The Suicide Pool
The email landed at 9:03 AM, same as always: 'Who's next?' The subject line was all you needed. Someone—probably Jason in accounting—had started a new pool. $20 buy-in, winner takes all when the next person rage-quits or has a nervous breakdown.
I stared at my sad desk salad, pushing spinach leaves around with a plastic fork. At 32, I'd already become what I swore I never would: one of them. The zombie middle managers, hollowed out by quarterly goals and performance reviews, shuffling through the corridors with dead eyes and forced smiles.
My phone buzzed. Mark. 'Dinner tonight?'
I'd been ghosting him for three weeks. Not because I didn't care—I cared too much. Because after my last promotion, when I'd caught myself wondering if I could schedule my grief like I scheduled my meetings, I knew I was too far gone. Mark deserved someone who could still feel things.
Something moved outside my window. A cat—orange, mangy, missing half an ear—sat on the fire escape, watching me through the glass. I hadn't seen a cat in this neighborhood in years. The building management company had them all 'removed' last spring, calling them a 'health hazard.' Just another inconvenience to be optimized away.
The cat tilted its head. Then it did something that stopped my cold, dead heart: it rolled onto its back, exposing its belly. Trusting. Alive.

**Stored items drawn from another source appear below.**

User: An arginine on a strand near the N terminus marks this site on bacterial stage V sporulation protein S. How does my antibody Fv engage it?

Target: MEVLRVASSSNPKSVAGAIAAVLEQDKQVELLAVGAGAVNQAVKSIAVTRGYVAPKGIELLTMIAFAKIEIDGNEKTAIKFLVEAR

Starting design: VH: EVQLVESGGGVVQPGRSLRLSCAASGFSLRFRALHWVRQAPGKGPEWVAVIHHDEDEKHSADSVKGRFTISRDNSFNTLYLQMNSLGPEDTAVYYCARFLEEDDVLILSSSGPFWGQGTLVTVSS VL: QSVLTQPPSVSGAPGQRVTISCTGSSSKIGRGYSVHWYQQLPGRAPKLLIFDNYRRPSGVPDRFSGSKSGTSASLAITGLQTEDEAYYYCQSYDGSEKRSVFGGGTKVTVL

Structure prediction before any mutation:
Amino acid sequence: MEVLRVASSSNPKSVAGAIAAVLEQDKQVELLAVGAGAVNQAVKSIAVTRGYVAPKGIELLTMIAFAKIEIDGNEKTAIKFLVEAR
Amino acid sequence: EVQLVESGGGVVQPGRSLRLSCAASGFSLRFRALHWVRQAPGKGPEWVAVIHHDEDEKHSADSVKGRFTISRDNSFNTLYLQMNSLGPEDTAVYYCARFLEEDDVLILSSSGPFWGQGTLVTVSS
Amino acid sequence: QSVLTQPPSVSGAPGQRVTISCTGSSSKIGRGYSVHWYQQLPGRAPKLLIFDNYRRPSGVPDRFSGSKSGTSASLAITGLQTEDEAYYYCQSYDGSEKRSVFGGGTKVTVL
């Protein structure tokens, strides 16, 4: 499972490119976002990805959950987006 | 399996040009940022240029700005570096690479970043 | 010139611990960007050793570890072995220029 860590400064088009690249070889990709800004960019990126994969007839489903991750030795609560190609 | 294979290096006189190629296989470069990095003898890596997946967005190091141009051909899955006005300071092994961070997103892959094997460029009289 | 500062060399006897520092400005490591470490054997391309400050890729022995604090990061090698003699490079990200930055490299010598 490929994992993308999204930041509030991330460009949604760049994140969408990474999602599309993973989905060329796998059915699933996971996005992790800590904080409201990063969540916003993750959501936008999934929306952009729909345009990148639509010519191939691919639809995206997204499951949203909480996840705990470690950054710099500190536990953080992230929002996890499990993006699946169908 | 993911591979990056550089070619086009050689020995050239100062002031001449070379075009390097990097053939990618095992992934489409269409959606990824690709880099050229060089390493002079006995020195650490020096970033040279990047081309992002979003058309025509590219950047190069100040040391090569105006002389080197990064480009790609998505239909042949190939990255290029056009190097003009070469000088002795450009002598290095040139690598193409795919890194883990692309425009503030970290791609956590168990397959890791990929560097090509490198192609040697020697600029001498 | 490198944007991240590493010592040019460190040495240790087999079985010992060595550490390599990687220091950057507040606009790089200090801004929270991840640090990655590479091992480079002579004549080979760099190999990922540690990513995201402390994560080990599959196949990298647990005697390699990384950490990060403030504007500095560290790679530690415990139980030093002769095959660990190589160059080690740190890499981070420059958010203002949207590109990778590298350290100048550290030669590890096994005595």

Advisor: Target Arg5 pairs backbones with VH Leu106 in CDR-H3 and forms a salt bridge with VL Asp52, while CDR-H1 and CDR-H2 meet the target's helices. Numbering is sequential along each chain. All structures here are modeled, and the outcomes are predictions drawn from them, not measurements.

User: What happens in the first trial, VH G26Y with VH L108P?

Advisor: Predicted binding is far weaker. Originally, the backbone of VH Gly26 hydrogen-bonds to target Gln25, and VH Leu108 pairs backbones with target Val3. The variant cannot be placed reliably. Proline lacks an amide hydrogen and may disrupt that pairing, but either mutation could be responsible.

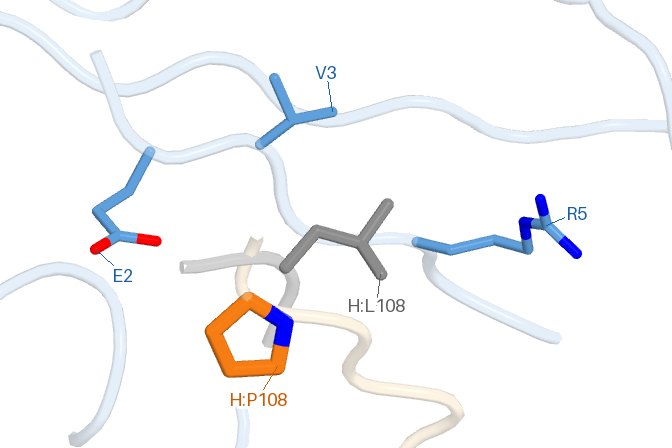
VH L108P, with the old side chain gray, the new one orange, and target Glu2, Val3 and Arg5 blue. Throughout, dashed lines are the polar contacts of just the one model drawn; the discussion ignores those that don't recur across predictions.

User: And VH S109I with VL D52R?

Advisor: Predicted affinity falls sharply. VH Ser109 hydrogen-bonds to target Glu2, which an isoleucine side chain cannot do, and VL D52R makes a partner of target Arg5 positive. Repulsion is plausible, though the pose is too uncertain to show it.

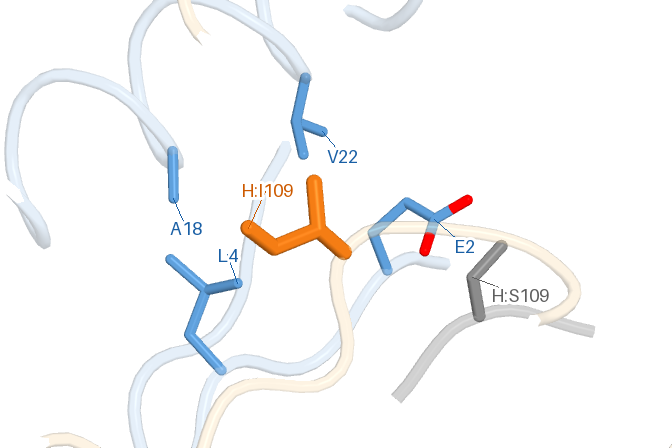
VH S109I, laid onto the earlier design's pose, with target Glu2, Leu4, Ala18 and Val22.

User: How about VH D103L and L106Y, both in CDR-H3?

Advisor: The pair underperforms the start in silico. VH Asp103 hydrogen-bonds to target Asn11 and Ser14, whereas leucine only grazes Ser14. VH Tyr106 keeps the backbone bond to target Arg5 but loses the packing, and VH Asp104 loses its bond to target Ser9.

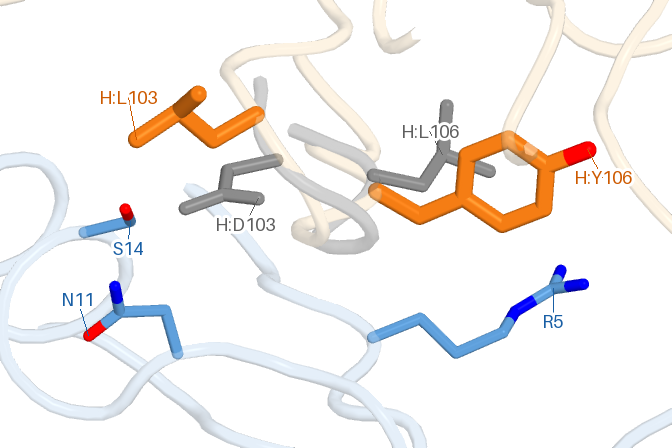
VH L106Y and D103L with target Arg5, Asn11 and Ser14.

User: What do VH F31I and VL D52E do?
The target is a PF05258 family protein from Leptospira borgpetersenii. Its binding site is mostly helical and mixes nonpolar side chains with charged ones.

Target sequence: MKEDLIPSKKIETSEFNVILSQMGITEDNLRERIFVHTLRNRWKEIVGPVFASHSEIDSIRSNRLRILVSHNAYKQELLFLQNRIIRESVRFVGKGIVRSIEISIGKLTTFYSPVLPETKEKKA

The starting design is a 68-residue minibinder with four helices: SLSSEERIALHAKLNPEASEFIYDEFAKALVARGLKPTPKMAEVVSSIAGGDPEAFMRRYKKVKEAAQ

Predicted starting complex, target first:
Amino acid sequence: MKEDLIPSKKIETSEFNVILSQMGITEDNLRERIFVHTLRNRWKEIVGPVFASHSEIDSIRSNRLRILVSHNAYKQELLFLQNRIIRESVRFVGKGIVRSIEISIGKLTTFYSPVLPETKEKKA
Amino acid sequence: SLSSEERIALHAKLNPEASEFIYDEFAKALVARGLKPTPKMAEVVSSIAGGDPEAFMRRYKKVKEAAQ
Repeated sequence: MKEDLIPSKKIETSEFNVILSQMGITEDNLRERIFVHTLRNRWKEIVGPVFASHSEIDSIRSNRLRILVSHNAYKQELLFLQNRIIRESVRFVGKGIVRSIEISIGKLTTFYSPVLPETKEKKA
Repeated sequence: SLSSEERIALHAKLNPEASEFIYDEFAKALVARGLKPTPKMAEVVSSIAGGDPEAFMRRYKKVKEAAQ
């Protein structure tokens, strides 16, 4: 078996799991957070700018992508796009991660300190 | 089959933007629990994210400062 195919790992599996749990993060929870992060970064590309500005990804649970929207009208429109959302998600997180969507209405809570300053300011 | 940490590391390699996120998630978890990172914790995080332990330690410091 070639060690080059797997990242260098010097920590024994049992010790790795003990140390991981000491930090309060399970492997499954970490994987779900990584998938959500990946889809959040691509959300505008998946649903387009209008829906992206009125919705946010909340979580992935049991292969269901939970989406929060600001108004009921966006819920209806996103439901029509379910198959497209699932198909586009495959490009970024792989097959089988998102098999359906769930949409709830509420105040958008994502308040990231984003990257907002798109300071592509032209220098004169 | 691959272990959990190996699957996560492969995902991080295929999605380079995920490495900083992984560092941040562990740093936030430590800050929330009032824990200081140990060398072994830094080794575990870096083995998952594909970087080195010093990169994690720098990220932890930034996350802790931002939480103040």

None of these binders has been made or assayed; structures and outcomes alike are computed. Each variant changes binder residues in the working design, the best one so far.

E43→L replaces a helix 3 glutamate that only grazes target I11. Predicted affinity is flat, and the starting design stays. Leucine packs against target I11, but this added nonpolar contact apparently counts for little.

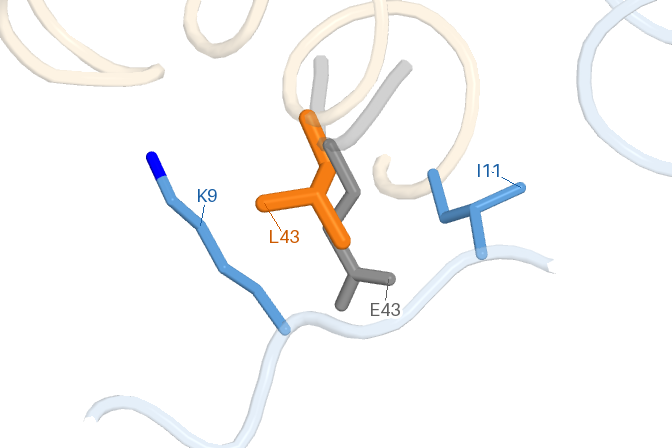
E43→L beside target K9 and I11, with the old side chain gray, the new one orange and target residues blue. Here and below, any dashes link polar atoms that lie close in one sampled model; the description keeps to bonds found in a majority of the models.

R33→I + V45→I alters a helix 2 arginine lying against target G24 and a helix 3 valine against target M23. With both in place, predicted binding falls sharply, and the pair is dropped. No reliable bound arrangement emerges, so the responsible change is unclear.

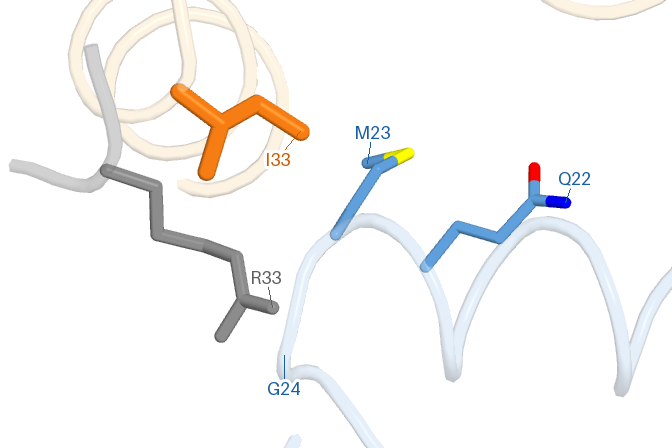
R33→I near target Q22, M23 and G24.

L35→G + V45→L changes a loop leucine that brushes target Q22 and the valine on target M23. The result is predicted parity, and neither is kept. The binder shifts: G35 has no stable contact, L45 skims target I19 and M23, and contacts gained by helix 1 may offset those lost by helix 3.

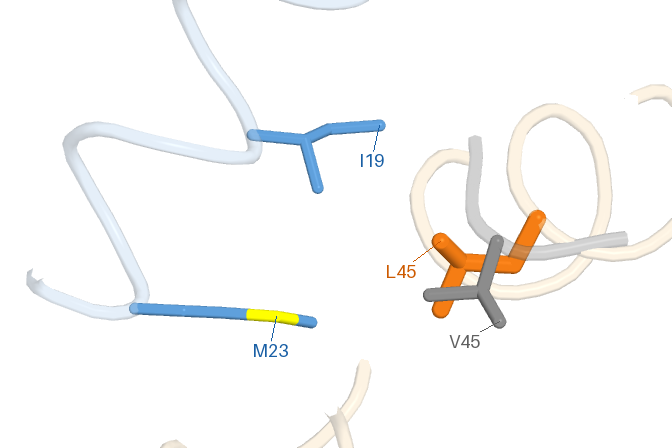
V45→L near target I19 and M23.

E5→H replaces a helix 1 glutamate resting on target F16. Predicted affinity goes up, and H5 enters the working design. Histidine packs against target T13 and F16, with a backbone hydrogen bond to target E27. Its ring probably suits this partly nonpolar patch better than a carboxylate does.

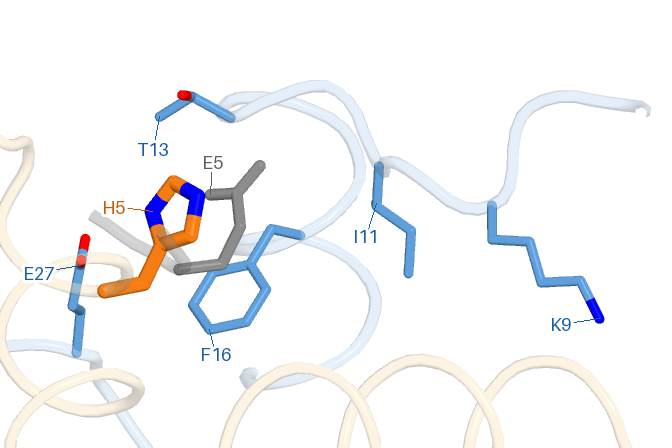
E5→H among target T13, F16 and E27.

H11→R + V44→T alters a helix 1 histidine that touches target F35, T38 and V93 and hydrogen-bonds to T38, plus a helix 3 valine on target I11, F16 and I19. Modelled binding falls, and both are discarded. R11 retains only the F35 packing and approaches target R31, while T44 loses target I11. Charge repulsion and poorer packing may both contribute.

I typed back to Mark: 'Yes. 7 PM. My place?'
Then I opened a new email. To HR. To my boss. To Jason in accounting.
Subject: I'm out.
The cat, still on the fire escape, closed its eyes in the sun. Some things, I realized, couldn't be domesticated. Some things were meant to be wild. And somewhere under all the careful layers of who I was supposed to be, she was still there, waking up hungry and ready to bite.